Derivative for numerical models. I am working in Mechanical engineering and Computer vision, in which I use a matlab code (or codes) to represent  a specific system or process. Of course such model has an input , an implimented  structure , and an output. In the way of studying the sensitivity analysis of such models, I think of using local sensitivity analysis tests, in which the partial derivative of the models is computed to represent the index of sensitivity of each parameter or variable. My question here is that, If my model cannot be represented by a function to evluate partial derivatives  explicitly, is it possible to use directly the numerical methods to derive the partial derivatives? For example, we may run the model for some values $x_1, x_2, ...,x_j,..., x_n$ to give  $y_j$, then for the values  $  x_1, x_2, ...,x_j+\Delta_j,... , x_n$ to give  $y_{j+\Delta}$, and then estimate the partial derivative wrt the variable $x_j$ by  $\frac{y_{j+\Delta}-y_j}{\Delta}$.

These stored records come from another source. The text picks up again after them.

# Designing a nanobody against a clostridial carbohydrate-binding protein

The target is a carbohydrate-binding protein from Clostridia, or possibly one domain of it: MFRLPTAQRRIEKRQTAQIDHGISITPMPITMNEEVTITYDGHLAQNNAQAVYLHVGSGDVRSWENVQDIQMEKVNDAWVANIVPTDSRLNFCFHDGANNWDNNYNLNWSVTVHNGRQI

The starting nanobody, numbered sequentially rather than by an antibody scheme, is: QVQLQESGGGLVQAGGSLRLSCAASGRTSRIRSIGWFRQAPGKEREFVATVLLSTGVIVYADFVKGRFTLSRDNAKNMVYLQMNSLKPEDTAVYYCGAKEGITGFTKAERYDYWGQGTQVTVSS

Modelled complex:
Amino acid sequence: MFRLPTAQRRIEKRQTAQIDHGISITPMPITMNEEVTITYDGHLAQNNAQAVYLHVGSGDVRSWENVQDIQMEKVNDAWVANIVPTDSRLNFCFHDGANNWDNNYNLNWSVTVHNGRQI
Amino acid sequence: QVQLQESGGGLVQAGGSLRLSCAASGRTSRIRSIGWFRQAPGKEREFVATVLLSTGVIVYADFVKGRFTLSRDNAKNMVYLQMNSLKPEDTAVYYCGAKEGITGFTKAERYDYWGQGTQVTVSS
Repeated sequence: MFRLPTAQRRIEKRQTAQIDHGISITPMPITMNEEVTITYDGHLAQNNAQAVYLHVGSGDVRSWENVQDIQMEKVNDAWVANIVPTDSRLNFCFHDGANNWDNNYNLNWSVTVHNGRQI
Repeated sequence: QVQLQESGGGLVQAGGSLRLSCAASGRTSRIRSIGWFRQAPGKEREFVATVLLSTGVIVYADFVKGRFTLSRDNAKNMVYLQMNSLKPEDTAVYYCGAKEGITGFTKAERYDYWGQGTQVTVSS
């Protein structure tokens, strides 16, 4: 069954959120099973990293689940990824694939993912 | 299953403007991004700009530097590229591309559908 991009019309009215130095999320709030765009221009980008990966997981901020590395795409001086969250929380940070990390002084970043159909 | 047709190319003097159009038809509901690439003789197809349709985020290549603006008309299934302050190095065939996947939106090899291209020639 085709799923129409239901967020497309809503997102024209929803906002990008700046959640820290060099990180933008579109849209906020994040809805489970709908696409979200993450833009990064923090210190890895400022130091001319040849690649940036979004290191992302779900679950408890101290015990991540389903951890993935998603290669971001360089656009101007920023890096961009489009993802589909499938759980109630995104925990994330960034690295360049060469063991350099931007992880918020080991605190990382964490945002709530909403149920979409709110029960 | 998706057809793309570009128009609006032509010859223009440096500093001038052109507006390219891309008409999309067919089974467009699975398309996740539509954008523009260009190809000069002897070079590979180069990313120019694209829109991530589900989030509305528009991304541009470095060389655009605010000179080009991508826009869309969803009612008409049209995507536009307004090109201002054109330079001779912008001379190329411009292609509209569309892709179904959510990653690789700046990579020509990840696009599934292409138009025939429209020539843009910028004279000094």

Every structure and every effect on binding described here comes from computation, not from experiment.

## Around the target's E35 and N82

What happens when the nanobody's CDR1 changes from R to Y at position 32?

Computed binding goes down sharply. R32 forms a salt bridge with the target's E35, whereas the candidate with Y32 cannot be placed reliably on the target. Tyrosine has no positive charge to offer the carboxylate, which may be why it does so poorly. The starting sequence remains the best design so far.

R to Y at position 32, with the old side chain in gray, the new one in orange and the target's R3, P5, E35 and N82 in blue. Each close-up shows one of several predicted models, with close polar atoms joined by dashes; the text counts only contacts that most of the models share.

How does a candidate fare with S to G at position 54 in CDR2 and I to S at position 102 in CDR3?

I think this way is straightforward, but how to be assure that our model has a differentiable form i.e. is differentiable? Or let me say, can we speak about difference in variation without including the notion of partial derivatives and differentiability of the model? 
I respect any perspective and I highly appriciate your opinions. 
Thanks .
 A: The answer is yes, and no, and maybe. In sensitivity analysis, we can always run a model at different parameter values and use finite differencing methods to compute the directional derivatives in our parameter space. This is, as you might imagine, of limited use without any other external information. First, it requires many runs. Second, it only gives us scraps of information. For instance, computing the change with respect to some parameter $\theta$ and separately computing the change with respect to some other parameter $\gamma$ doesn't tells us anything about whether the parameters are somehow dependent, or what happens with convex combinations of parameters, etc. If we know something about the model, then we might be able to extrapolate these data. But in a vacuum, no.
Another approach which is popular in sensitivity analysis is to perform automatic differentiation (aka algorithmic differentiation). AD methods are different than finite difference methods in that they do not compute numerical estimates of a derivative, but rather they compute the derivative of the computer code (for instance, by overloading operators). In this sense, we get a derivative for free -- running the code gives us a simulation realization and it also gives us the derivatives at the same time. AD has its limitations and I cannot enumerate them all here; some reading would be necessary.
Finally, another tool in sensitivity analysis is locally linear embedding. If we assume that the partial derivatives exist within a parameter space, then we think back to calculus and recall that a derivative is a linear approximation to a function in a neighborhood of a point. Presumably, the system we're studying isn't so volatile that any neighborhood yields an inaccurate linear approximation. So we can run a handful of simulations and use the data to embed locally-linear approximations of the result; this is enough to construct a complete approximation of the sensitivity in a neighborhood of a point in parameter space. This approximation is not always valid, however.
In short, this question is ultimately too broad, as you can find many, many papers in the field of sensitivity analysis that address many of these issues in great detail.